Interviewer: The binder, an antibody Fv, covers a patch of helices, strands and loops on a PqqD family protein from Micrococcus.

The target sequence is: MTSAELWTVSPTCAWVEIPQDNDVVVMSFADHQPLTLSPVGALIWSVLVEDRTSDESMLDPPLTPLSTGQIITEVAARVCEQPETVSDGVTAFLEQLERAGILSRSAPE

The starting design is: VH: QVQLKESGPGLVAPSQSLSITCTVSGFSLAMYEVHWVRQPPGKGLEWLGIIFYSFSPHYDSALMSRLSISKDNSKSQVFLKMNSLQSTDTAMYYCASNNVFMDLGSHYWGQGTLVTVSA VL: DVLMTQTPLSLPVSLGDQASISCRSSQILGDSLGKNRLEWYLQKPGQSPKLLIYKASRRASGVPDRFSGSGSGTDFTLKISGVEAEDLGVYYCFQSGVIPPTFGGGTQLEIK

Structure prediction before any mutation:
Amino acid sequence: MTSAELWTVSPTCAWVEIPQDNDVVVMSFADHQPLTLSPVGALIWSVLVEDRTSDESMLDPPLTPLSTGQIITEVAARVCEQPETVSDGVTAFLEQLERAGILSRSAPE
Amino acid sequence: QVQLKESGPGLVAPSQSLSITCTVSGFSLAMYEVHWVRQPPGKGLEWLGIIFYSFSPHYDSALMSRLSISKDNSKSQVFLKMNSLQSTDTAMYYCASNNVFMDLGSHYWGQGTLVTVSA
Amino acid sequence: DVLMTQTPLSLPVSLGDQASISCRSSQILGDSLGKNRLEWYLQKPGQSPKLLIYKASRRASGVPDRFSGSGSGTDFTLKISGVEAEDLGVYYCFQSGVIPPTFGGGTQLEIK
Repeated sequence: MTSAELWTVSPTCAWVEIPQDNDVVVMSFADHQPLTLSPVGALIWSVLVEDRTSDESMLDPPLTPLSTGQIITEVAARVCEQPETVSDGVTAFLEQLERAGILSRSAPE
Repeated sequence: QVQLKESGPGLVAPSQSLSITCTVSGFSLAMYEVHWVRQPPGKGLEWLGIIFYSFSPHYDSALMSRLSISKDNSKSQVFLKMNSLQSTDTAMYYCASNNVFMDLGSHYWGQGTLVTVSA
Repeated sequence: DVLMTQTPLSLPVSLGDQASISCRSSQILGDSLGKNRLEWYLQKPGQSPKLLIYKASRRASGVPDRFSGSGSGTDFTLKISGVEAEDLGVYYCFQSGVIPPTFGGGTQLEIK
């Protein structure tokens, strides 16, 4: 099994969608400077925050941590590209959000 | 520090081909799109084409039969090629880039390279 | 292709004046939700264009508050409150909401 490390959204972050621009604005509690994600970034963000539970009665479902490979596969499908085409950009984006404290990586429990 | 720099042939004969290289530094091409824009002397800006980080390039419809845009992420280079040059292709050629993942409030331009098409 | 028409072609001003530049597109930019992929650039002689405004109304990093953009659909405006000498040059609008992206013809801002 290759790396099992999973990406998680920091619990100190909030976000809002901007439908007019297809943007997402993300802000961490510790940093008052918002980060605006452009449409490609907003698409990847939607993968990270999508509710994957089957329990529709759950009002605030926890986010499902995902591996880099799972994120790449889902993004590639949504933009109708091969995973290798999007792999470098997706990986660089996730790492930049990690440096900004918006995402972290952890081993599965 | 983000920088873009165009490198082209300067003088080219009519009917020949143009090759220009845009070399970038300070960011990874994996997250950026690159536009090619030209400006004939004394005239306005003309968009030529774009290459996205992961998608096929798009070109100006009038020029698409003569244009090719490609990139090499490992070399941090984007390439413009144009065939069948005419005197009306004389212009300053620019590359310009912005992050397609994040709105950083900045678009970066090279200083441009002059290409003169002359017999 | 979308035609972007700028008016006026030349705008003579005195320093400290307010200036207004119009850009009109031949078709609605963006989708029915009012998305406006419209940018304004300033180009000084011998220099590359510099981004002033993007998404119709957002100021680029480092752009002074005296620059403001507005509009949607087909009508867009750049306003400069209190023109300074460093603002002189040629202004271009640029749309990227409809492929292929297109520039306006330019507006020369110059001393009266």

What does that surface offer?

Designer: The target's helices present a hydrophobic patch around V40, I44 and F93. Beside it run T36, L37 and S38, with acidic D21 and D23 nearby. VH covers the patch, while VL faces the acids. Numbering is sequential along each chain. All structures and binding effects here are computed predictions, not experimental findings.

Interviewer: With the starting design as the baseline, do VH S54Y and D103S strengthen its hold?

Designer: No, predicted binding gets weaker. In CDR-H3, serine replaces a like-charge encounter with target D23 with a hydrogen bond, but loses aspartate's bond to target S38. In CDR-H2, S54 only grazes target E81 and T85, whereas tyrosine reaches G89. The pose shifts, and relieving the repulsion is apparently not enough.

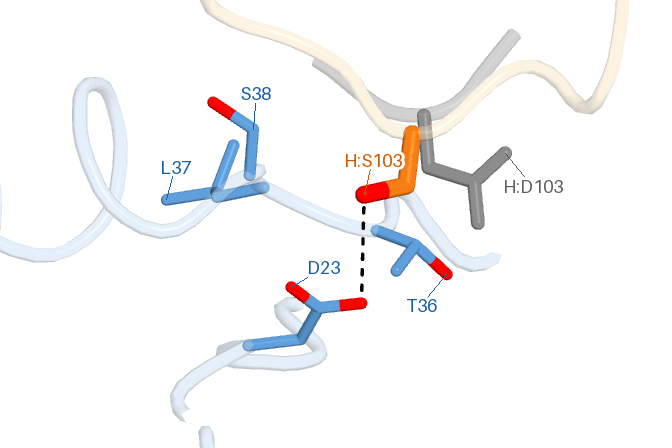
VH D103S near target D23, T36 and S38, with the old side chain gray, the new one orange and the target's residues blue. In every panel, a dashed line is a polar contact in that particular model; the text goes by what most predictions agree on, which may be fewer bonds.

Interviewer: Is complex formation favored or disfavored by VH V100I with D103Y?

TASK INSTRUCTIONS: Copy every line of the listing above exactly. Leave each picture out.

COMPLETED TASK:
Interviewer: The binder, an antibody Fv, covers a patch of helices, strands and loops on a PqqD family protein from Micrococcus.

The target sequence is: MTSAELWTVSPTCAWVEIPQDNDVVVMSFADHQPLTLSPVGALIWSVLVEDRTSDESMLDPPLTPLSTGQIITEVAARVCEQPETVSDGVTAFLEQLERAGILSRSAPE

The starting design is: VH: QVQLKESGPGLVAPSQSLSITCTVSGFSLAMYEVHWVRQPPGKGLEWLGIIFYSFSPHYDSALMSRLSISKDNSKSQVFLKMNSLQSTDTAMYYCASNNVFMDLGSHYWGQGTLVTVSA VL: DVLMTQTPLSLPVSLGDQASISCRSSQILGDSLGKNRLEWYLQKPGQSPKLLIYKASRRASGVPDRFSGSGSGTDFTLKISGVEAEDLGVYYCFQSGVIPPTFGGGTQLEIK

Structure prediction before any mutation:
Amino acid sequence: MTSAELWTVSPTCAWVEIPQDNDVVVMSFADHQPLTLSPVGALIWSVLVEDRTSDESMLDPPLTPLSTGQIITEVAARVCEQPETVSDGVTAFLEQLERAGILSRSAPE
Amino acid sequence: QVQLKESGPGLVAPSQSLSITCTVSGFSLAMYEVHWVRQPPGKGLEWLGIIFYSFSPHYDSALMSRLSISKDNSKSQVFLKMNSLQSTDTAMYYCASNNVFMDLGSHYWGQGTLVTVSA
Amino acid sequence: DVLMTQTPLSLPVSLGDQASISCRSSQILGDSLGKNRLEWYLQKPGQSPKLLIYKASRRASGVPDRFSGSGSGTDFTLKISGVEAEDLGVYYCFQSGVIPPTFGGGTQLEIK
Repeated sequence: MTSAELWTVSPTCAWVEIPQDNDVVVMSFADHQPLTLSPVGALIWSVLVEDRTSDESMLDPPLTPLSTGQIITEVAARVCEQPETVSDGVTAFLEQLERAGILSRSAPE
Repeated sequence: QVQLKESGPGLVAPSQSLSITCTVSGFSLAMYEVHWVRQPPGKGLEWLGIIFYSFSPHYDSALMSRLSISKDNSKSQVFLKMNSLQSTDTAMYYCASNNVFMDLGSHYWGQGTLVTVSA
Repeated sequence: DVLMTQTPLSLPVSLGDQASISCRSSQILGDSLGKNRLEWYLQKPGQSPKLLIYKASRRASGVPDRFSGSGSGTDFTLKISGVEAEDLGVYYCFQSGVIPPTFGGGTQLEIK
């Protein structure tokens, strides 16, 4: 099994969608400077925050941590590209959000 | 520090081909799109084409039969090629880039390279 | 292709004046939700264009508050409150909401 490390959204972050621009604005509690994600970034963000539970009665479902490979596969499908085409950009984006404290990586429990 | 720099042939004969290289530094091409824009002397800006980080390039419809845009992420280079040059292709050629993942409030331009098409 | 028409072609001003530049597109930019992929650039002689405004109304990093953009659909405006000498040059609008992206013809801002 290759790396099992999973990406998680920091619990100190909030976000809002901007439908007019297809943007997402993300802000961490510790940093008052918002980060605006452009449409490609907003698409990847939607993968990270999508509710994957089957329990529709759950009002605030926890986010499902995902591996880099799972994120790449889902993004590639949504933009109708091969995973290798999007792999470098997706990986660089996730790492930049990690440096900004918006995402972290952890081993599965 | 983000920088873009165009490198082209300067003088080219009519009917020949143009090759220009845009070399970038300070960011990874994996997250950026690159536009090619030209400006004939004394005239306005003309968009030529774009290459996205992961998608096929798009070109100006009038020029698409003569244009090719490609990139090499490992070399941090984007390439413009144009065939069948005419005197009306004389212009300053620019590359310009912005992050397609994040709105950083900045678009970066090279200083441009002059290409003169002359017999 | 979308035609972007700028008016006026030349705008003579005195320093400290307010200036207004119009850009009109031949078709609605963006989708029915009012998305406006419209940018304004300033180009000084011998220099590359510099981004002033993007998404119709957002100021680029480092752009002074005296620059403001507005509009949607087909009508867009750049306003400069209190023109300074460093603002002189040629202004271009640029749309990227409809492929292929297109520039306006330019507006020369110059001393009266």

What does that surface offer?

Designer: The target's helices present a hydrophobic patch around V40, I44 and F93. Beside it run T36, L37 and S38, with acidic D21 and D23 nearby. VH covers the patch, while VL faces the acids. Numbering is sequential along each chain. All structures and binding effects here are computed predictions, not experimental findings.

Interviewer: With the starting design as the baseline, do VH S54Y and D103S strengthen its hold?

Designer: No, predicted binding gets weaker. In CDR-H3, serine replaces a like-charge encounter with target D23 with a hydrogen bond, but loses aspartate's bond to target S38. In CDR-H2, S54 only grazes target E81 and T85, whereas tyrosine reaches G89. The pose shifts, and relieving the repulsion is apparently not enough.

VH D103S near target D23, T36 and S38, with the old side chain gray, the new one orange and the target's residues blue. In every panel, a dashed line is a polar contact in that particular model; the text goes by what most predictions agree on, which may be fewer bonds.

Interviewer: Is complex formation favored or disfavored by VH V100I with D103Y?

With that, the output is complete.